我知道,那些本该是犹如万千蚂蚁啃噬般的痛觉的神经信号,但是此时因为“痛苦转化”的缘故,我那已经人皮戏化的腹部传来仿佛是符纸燃烧的灼热感,当灼烧感沿着肚脐眼向四周蔓延时,那些疼痛化成的快感,仿佛是突然化作千万条带电的银鱼,在我这正在纸化的腹腔里欢腾游蹿……紧接着,这些人皮戏化的描绘轮廓的符咒纹路,此时也像活过来的蜈蚣一般钻进我的皮层,每啃噬一寸痛觉神经,就分泌出令人战栗且愉悦的甘美毒液。
人皮灯笼的磷火突然暴涨,我看见自己小腹浮现出牡丹缠枝纹,这正是皮影傀儡的提线咒印,它们在此刻烧灼得越剧烈,那些金丝银线的纹路也随之就愈发艳丽,仿佛有双看不见的手正用烙铁在我体内绘制活灵活现的春宫图……当最后一簇火苗舔舐到心脏位置时,剧痛竟化作高潮般的痉挛,我听见自己发出混着唢呐颤音的呻吟,那些连接着虚空的丝线也随着快感节奏疯狂震颤。
当最后一缕发丝卷入头顶的檀木转轴时,我听见后颈皮肤绽裂的轻响,最后三根浸过尸油的丝线从裂缝钻出,完整地连接到虚空中的无形操纵杆之后……我可以明显地感觉到,此刻我彻底成了皮影戏的提线囚徒,连绝望的颤抖都化作戏台上精准的抖腕动作。
紧接着,一股陌生的记忆如潮水般涌入我的脑海,仿佛有人在我脑中播放一部默片……画面中是我和璃儿的婚礼,红烛在鎏金烛台上摇曳,将满堂的喜字映成流动的琥珀色。
我握着璃儿的手走过九十九盏落地宫灯,她嫁衣上刺绣的百子千孙图随着步伐泛起细浪,金线在烛火里织就星河……喜娘撒出的合欢花瓣沾着晨露,有几片落在她垂珠凤冠的流苏上,晃出细碎的虹光。

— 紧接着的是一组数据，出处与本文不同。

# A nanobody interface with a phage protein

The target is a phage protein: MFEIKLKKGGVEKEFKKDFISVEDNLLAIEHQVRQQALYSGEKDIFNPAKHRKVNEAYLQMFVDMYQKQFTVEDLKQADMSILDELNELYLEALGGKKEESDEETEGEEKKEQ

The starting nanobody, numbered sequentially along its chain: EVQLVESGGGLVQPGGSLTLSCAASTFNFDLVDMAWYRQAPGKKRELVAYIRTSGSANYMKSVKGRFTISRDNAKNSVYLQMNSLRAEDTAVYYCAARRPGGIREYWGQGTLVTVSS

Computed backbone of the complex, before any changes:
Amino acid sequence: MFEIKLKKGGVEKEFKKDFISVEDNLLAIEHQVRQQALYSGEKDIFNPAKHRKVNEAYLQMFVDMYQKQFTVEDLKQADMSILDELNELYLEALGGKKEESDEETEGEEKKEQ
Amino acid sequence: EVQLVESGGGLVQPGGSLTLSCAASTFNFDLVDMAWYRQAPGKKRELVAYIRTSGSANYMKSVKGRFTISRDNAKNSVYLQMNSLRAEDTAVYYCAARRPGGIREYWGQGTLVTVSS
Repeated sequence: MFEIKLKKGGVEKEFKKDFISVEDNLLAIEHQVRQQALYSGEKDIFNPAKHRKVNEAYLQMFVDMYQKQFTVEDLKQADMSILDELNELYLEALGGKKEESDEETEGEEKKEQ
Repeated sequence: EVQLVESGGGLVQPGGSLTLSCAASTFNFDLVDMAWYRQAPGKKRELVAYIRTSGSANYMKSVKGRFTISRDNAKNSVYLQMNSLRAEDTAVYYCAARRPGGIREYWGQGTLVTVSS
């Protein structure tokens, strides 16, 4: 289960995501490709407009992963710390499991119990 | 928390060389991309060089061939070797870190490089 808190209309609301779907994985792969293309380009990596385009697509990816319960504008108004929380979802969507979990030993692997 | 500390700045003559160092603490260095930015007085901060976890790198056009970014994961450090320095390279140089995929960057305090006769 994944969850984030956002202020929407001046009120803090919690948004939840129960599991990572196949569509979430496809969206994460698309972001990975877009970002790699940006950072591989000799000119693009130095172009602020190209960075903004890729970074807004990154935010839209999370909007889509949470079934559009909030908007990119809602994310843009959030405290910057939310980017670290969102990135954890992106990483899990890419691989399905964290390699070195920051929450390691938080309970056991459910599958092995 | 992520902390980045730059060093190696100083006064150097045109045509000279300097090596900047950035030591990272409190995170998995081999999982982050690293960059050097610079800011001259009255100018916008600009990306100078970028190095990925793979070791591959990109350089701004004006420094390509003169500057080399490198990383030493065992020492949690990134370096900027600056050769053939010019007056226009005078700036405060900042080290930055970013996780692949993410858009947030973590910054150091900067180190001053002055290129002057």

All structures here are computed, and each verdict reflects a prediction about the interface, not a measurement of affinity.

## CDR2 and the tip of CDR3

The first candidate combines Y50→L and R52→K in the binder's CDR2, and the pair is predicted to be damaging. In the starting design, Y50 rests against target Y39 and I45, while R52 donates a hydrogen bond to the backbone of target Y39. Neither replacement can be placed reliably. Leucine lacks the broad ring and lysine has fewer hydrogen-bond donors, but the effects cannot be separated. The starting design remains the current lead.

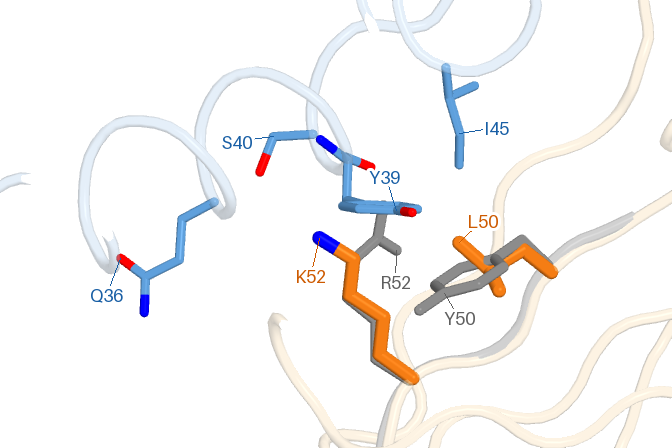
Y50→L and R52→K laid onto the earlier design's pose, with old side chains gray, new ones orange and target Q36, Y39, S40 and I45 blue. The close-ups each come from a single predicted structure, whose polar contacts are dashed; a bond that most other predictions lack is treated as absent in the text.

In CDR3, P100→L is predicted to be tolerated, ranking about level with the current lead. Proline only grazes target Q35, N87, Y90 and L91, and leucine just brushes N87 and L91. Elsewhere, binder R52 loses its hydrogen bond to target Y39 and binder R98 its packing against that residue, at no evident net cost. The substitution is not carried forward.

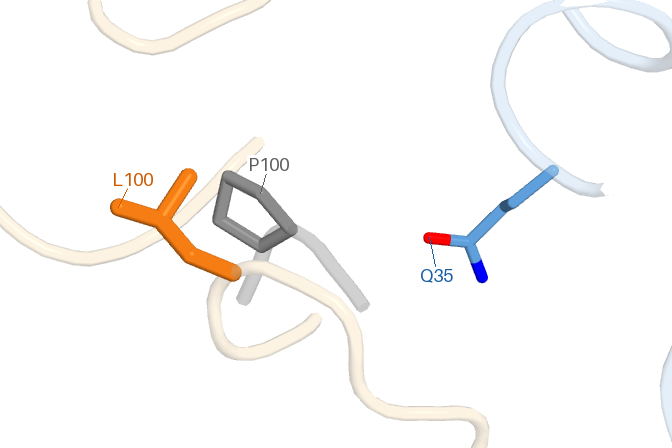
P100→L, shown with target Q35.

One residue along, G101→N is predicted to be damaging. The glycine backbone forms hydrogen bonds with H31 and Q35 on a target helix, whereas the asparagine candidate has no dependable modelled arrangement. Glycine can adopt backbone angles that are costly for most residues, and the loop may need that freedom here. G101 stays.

当三拜仪式进行到天地对拜时,我透过璎珞垂旒的间隙看见她耳坠上的东珠……那颗明珠沾着她颈间的香汗,随呼吸轻轻颤动,像初荷上不肯坠落的露珠,她搭在我掌心的指尖冰凉,腕间翡翠镯子与我的赤金缠丝护腕相碰,发出清越的鸣响。
当交杯酒端上来的瞬间,我闻到二十年陈女儿红的醇香里混着她袖中沉水香的味道……喜帕下的阴影里,她睫毛投下的颤动宛如停驻的凤尾蝶,宾客们的哄笑像隔着一层纱幔传来,刘大人醉醺醺地吟着“琴瑟在御”的诗句,鎏金酒樽里的琼浆泼湿了麒麟纹地毯。